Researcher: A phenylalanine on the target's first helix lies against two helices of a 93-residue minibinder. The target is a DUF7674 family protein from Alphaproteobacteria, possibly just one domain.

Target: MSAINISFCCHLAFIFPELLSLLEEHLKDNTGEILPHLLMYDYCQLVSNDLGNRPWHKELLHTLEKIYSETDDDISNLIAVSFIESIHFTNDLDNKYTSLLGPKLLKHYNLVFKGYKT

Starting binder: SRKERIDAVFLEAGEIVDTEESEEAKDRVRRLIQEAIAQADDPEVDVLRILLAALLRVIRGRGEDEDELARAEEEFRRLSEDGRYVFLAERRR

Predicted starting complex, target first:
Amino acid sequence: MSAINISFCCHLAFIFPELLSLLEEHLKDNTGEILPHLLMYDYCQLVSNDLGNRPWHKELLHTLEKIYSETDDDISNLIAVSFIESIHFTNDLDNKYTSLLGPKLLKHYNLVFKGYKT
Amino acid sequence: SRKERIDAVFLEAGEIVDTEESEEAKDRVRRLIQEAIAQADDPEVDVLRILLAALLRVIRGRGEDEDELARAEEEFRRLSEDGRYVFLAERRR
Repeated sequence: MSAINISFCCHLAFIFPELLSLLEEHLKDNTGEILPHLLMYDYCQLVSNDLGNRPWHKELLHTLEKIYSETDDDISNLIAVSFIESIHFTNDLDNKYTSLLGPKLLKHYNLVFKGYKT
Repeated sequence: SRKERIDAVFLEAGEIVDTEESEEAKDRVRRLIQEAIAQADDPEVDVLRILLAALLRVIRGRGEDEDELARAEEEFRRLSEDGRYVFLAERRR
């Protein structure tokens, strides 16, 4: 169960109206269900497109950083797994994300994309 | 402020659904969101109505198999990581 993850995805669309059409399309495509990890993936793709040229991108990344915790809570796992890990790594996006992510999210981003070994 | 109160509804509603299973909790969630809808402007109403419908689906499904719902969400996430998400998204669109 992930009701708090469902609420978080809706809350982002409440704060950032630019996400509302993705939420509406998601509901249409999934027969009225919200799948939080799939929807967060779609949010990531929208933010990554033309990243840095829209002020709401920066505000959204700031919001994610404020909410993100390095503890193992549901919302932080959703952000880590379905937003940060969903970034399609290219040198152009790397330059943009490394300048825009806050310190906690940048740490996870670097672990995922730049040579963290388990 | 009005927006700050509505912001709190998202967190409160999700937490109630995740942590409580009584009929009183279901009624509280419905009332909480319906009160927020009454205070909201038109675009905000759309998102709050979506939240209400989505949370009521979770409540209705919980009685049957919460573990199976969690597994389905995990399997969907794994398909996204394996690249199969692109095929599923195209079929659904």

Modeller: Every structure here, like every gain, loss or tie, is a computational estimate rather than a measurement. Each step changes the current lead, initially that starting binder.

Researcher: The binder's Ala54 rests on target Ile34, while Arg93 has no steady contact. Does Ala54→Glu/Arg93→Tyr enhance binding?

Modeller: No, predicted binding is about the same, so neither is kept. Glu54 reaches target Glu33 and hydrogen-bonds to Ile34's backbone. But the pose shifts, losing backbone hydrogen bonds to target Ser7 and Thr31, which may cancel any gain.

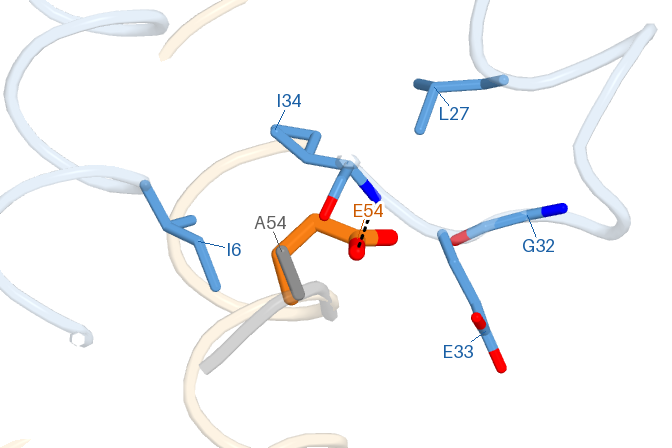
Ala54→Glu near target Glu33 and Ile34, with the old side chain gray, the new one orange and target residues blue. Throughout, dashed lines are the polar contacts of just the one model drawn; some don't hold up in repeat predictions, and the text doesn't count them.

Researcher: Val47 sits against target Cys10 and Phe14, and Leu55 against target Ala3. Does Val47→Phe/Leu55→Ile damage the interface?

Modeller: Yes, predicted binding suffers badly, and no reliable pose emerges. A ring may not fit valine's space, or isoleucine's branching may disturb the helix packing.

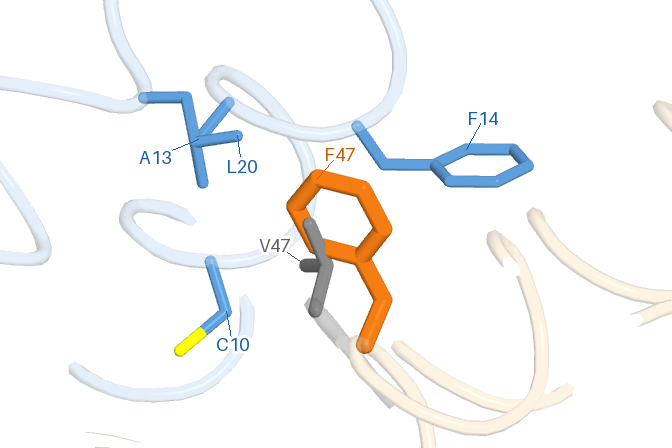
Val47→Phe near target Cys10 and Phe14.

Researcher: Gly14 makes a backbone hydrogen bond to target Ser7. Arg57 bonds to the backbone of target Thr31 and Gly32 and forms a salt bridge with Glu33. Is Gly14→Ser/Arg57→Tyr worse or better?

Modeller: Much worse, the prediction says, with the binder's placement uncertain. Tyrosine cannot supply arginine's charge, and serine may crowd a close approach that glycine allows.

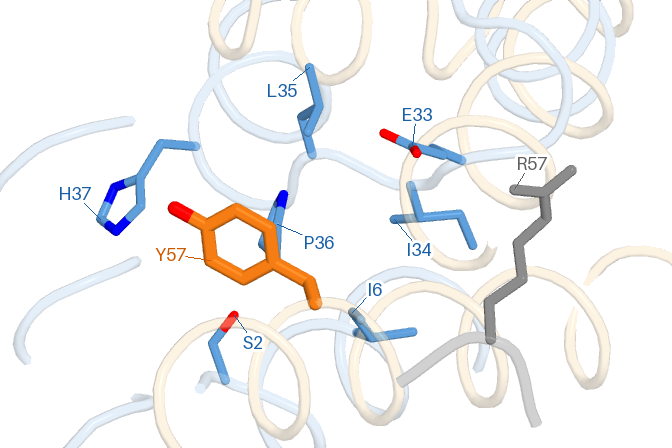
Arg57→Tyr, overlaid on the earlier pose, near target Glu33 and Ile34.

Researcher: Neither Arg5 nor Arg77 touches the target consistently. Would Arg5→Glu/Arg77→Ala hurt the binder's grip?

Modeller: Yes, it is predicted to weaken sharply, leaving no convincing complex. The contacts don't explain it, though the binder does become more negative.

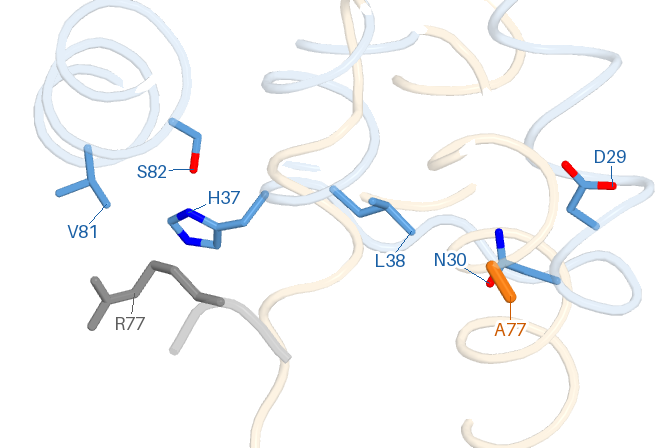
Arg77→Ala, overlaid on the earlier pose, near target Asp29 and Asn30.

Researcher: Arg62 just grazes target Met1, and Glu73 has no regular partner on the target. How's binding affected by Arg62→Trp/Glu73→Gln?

TASK INSTRUCTIONS >> Working from the records above, set down word for word everything from the line containing "Researcher: Val47 sits" down to the line containing "Val47→Phe near target Cys10 and Phe14.", ends included, minus the pictures.

THE COMPLETED TASK >>
Researcher: Val47 sits against target Cys10 and Phe14, and Leu55 against target Ala3. Does Val47→Phe/Leu55→Ile damage the interface?

Modeller: Yes, predicted binding suffers badly, and no reliable pose emerges. A ring may not fit valine's space, or isoleucine's branching may disturb the helix packing.

Val47→Phe near target Cys10 and Phe14.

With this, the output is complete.